Se serait-on aperçu, en revanche, de la fraude aux allocations sociales à laquelle est pareillement soupçonné de s'être livré Lies Hebbadj, si l'une des épouses ou maîtresses de ce Français d'origine algérienne n'avait pas protesté après avoir été verbalisée par des policiers pour avoir conduit intégralement voilée ? 175 000 euros de prestations auraient été versés sur trois ans pour les 15 enfants qu'il a déclarés. Combien y a-t-il de Lies Hebbadj en France ?
Les syndicats se sucrent sur le système
Comment s étonner que l’on perde de vue la philosophie d'équité qui a présidé à l’établissement de la branche famille ? À l'origine, les allocations familiales devaient permettre aux familles françaises, qui rendent service à la société en élevant des enfants, de ne pas trop s'appauvrir.

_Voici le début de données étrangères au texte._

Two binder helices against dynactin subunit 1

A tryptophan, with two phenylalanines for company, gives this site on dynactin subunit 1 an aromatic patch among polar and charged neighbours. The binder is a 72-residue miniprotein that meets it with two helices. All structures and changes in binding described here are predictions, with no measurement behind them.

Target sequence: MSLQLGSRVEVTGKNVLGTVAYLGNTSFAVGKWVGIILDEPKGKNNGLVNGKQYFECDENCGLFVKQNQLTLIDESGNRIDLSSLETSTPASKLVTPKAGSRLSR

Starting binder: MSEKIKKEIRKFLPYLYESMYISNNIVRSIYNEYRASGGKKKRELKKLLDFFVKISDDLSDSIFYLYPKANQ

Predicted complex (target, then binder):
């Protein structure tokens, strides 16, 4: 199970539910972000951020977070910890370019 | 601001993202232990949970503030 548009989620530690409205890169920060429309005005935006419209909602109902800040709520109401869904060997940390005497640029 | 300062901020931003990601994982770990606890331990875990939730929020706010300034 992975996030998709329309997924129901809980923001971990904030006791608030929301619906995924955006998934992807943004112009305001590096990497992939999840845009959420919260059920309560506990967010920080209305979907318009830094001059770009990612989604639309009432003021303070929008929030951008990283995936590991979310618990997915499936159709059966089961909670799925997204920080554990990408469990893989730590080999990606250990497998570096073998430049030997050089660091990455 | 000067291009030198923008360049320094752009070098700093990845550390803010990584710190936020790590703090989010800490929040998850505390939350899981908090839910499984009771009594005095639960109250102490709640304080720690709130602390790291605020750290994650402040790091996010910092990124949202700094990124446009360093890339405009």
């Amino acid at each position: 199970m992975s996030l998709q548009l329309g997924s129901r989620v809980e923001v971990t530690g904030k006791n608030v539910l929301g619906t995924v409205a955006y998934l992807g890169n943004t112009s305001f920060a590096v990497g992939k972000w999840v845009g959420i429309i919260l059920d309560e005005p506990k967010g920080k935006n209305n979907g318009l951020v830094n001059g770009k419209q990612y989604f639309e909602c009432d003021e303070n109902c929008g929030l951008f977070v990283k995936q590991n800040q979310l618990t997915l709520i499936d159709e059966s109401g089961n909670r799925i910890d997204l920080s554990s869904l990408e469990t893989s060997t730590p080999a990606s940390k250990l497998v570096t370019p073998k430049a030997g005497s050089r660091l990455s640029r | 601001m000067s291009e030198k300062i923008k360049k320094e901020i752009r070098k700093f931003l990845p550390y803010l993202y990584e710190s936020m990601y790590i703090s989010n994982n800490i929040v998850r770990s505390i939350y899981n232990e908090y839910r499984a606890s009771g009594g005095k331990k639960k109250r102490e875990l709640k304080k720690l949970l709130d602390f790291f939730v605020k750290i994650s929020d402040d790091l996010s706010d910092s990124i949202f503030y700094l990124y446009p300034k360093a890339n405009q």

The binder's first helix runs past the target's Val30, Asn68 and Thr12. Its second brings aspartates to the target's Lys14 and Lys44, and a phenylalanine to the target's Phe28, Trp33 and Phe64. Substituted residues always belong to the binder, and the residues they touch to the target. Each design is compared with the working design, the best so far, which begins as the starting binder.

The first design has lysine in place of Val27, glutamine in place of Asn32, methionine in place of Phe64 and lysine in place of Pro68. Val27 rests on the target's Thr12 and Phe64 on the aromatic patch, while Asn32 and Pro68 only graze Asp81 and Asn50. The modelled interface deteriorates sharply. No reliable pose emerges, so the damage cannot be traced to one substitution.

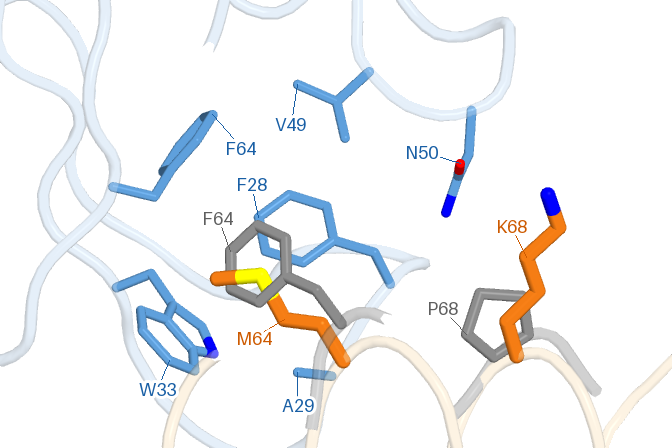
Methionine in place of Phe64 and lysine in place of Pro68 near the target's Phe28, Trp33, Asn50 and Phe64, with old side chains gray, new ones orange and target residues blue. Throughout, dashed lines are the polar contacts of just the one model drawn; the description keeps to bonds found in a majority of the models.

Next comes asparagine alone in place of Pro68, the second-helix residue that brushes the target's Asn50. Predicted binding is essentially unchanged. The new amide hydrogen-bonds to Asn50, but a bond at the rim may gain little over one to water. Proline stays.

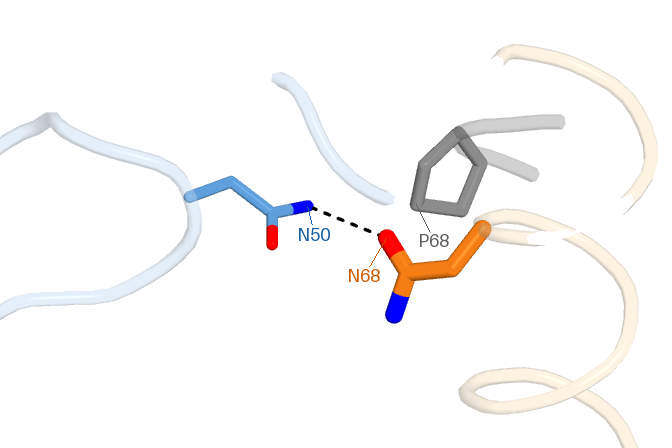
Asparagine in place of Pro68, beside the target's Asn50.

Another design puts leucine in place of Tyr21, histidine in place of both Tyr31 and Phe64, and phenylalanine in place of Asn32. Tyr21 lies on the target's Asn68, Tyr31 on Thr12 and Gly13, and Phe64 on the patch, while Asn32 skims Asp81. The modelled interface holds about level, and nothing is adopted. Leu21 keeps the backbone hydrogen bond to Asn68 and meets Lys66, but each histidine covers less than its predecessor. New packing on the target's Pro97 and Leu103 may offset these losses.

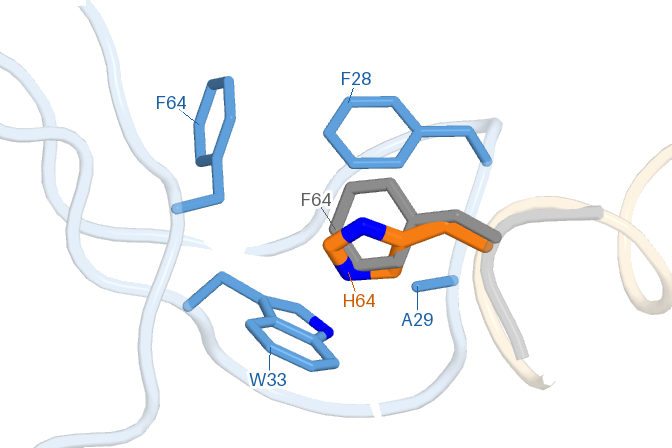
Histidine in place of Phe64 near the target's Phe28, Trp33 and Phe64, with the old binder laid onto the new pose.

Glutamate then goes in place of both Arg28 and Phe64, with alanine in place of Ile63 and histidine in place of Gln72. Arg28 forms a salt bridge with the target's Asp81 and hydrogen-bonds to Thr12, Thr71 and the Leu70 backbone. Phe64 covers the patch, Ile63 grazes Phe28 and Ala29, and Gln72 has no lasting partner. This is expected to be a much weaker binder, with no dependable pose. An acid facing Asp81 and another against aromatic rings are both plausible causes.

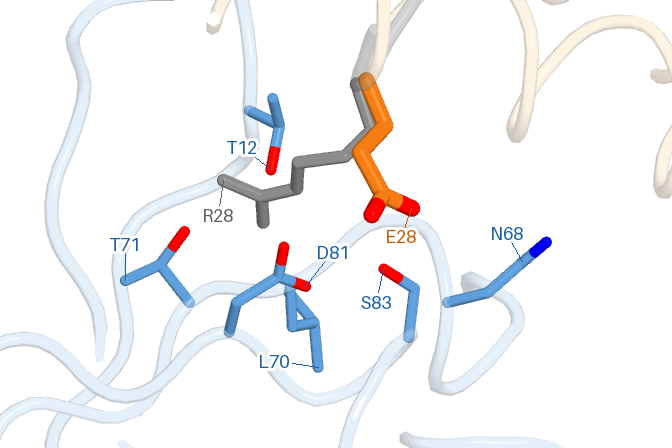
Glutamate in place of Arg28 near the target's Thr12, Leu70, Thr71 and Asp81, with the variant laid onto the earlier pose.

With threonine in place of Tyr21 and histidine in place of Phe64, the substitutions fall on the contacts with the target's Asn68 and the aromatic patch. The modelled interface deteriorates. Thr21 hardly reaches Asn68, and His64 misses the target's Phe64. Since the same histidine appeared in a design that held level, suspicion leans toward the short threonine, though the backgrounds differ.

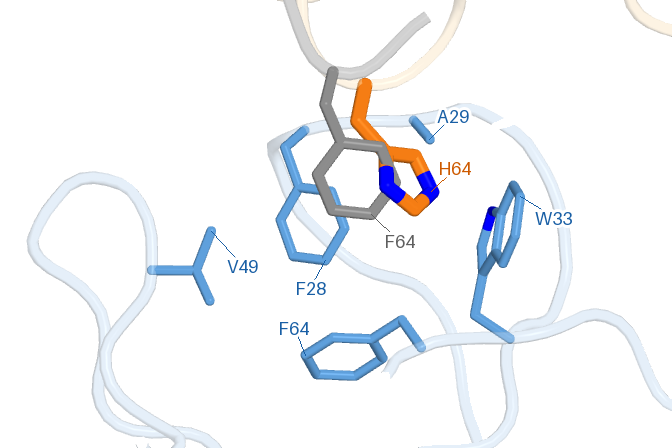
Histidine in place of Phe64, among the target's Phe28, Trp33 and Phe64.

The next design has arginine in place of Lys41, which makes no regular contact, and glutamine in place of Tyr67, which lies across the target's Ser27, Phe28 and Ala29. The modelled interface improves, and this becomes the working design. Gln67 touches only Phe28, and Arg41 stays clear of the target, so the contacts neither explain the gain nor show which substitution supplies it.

Aujourd'hui, elles ont pris l'aspect d'aides sociales, au même titre que les autres allocations qui s'y sont ajoutées. Cette mutation explique qu'un Jacques Attali propose de placer les « allocs » sous conditions de ressources, ce qui achèvera de supprimer le soutien aux familles françaises de la classe moyenne qui font encore des enfants. Il est d'autres fraudes que l'on évite de regarder de trop près. Ainsi, l'on apprend incidemment, par le mensuel Capital, qu'une trentaine de permanents syndicaux CGT sont payés par la mairie de Paris à travers une mutuelle complémentaire de la Ville, la MCVPAP Selon la municipalité socialiste, il ne s'agit pas d'emplois fictifs, mais de « décharges syndicales » instituées en 1948 nuance ! Reste que l'Inspection générale avait proposé dès 2005 de supprimer ces postes sans « véritable fondement juridique » qui avaient coûté plus d'un million d'euros en 1984. Les syndicats se « sucreraient » sur le système de protection social ? Les partenaires sociaux mangeraient sur la bête ? On n ose l'imaginer…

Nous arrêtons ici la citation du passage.